Go through the data from its first line and retype each line, stopping once the line containing "A model of the" has been retyped.

[Data extracted from a collection]

Segment Open

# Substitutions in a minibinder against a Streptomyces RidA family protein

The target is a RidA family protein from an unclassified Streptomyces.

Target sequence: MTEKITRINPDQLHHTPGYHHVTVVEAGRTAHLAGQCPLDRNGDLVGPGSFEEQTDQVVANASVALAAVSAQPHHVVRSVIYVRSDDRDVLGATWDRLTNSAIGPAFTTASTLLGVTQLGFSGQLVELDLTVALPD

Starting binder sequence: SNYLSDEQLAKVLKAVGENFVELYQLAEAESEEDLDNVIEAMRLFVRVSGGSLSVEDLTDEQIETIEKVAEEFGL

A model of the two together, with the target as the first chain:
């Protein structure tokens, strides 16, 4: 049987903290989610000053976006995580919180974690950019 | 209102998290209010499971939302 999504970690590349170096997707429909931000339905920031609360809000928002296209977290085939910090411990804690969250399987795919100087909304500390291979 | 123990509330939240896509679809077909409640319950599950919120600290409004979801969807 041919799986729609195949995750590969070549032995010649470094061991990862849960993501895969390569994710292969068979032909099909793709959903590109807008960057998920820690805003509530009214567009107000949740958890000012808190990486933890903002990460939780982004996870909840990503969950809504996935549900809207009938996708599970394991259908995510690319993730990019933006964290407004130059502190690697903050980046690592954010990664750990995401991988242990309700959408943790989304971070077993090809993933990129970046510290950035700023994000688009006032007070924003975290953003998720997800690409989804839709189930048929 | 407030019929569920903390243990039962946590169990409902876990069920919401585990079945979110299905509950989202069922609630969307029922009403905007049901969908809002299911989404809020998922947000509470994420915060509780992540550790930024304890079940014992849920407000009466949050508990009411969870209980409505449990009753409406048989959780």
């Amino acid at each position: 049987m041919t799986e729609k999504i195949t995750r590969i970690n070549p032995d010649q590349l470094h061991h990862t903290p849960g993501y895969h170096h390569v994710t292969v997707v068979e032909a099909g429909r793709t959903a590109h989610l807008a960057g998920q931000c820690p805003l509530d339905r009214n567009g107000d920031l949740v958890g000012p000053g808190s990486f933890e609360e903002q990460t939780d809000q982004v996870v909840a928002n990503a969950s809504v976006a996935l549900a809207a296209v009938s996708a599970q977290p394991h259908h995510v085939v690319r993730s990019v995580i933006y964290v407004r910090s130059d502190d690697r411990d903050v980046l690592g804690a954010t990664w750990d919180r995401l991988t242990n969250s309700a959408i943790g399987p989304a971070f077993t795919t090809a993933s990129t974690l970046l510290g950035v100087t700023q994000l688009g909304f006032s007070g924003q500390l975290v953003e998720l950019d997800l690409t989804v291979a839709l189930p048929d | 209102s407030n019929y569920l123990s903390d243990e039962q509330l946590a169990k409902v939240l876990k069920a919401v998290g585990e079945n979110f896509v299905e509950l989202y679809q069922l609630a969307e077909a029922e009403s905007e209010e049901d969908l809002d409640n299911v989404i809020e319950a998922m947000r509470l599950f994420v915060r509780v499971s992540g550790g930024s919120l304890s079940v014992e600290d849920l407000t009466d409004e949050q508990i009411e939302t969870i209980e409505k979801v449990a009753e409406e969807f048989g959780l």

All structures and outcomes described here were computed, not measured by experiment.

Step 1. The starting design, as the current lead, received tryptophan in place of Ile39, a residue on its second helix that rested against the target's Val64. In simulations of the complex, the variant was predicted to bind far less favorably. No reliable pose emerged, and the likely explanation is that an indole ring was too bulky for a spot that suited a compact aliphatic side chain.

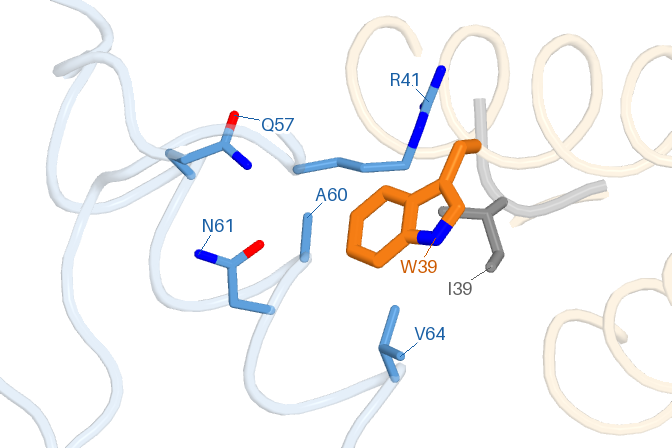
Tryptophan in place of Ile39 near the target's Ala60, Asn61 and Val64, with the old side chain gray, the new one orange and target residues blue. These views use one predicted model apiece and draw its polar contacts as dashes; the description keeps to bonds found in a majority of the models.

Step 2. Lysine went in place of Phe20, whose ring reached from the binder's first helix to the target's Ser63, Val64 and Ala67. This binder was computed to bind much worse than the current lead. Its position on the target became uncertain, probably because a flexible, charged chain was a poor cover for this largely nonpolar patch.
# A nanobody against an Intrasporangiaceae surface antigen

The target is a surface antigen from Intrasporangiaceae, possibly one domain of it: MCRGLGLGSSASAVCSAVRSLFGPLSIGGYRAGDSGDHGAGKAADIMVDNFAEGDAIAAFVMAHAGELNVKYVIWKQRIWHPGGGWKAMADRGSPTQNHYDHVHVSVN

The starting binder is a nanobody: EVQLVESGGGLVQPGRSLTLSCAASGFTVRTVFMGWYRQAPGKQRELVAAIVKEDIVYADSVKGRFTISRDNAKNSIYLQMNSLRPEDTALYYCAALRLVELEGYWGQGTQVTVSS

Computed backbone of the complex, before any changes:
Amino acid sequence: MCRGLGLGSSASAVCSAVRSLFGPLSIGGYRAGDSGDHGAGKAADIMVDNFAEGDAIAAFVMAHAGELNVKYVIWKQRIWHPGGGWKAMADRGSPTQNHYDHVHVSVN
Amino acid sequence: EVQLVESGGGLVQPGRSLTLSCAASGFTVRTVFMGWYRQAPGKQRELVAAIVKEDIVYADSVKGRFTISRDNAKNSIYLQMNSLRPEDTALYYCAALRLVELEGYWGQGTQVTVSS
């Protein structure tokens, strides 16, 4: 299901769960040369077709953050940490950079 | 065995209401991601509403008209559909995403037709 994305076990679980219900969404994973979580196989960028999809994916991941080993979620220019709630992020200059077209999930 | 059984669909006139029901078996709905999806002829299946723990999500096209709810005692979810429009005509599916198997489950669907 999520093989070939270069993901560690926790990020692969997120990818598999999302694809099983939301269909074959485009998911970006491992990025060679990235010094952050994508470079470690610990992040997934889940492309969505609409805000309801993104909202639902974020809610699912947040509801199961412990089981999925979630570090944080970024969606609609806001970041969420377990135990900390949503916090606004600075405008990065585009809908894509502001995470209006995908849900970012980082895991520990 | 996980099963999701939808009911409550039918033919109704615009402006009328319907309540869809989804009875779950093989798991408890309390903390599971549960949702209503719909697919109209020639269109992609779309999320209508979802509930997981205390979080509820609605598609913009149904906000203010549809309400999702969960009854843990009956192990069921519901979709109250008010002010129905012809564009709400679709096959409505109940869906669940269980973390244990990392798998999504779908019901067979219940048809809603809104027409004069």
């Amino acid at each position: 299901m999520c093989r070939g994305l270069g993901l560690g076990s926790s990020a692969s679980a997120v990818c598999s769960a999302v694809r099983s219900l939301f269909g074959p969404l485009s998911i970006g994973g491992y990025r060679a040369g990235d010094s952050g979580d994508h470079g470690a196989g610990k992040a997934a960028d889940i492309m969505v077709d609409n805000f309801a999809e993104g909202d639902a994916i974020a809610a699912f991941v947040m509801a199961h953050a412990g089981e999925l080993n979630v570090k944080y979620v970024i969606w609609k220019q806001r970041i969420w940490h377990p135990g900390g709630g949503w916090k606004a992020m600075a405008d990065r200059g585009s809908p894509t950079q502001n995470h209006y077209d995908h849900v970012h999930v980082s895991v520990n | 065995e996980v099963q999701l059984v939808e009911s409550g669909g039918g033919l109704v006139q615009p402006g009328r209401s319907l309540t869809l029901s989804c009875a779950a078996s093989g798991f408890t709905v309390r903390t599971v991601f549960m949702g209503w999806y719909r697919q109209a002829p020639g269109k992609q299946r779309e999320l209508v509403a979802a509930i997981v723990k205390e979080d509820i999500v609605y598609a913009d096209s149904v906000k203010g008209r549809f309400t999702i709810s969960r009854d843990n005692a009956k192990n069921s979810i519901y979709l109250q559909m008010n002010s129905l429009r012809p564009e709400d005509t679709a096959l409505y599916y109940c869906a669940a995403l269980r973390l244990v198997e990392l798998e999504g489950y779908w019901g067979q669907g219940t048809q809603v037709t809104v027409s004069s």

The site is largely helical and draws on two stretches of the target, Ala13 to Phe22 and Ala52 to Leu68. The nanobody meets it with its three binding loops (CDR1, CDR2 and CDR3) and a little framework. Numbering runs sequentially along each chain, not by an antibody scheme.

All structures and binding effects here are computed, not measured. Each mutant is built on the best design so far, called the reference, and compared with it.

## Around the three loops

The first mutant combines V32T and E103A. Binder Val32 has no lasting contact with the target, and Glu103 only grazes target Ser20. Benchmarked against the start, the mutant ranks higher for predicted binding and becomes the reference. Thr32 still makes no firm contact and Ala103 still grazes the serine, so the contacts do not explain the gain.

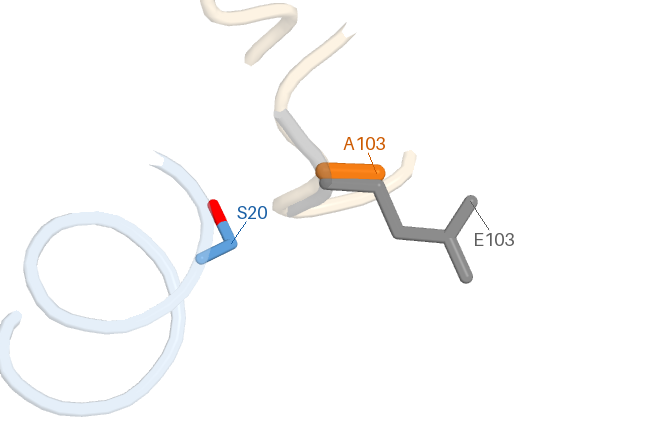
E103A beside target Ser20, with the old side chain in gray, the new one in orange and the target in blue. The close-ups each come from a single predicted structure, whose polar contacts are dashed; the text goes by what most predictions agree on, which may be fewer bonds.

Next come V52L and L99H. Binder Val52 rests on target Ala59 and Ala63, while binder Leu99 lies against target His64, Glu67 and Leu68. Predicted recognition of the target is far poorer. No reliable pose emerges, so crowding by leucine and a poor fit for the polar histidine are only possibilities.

Segment Closed

▶ [Solution for this exercise]
# Substitutions in a minibinder against a Streptomyces RidA family protein

The target is a RidA family protein from an unclassified Streptomyces.

Target sequence: MTEKITRINPDQLHHTPGYHHVTVVEAGRTAHLAGQCPLDRNGDLVGPGSFEEQTDQVVANASVALAAVSAQPHHVVRSVIYVRSDDRDVLGATWDRLTNSAIGPAFTTASTLLGVTQLGFSGQLVELDLTVALPD

Starting binder sequence: SNYLSDEQLAKVLKAVGENFVELYQLAEAESEEDLDNVIEAMRLFVRVSGGSLSVEDLTDEQIETIEKVAEEFGL

A model of the two together, with the target as the first chain:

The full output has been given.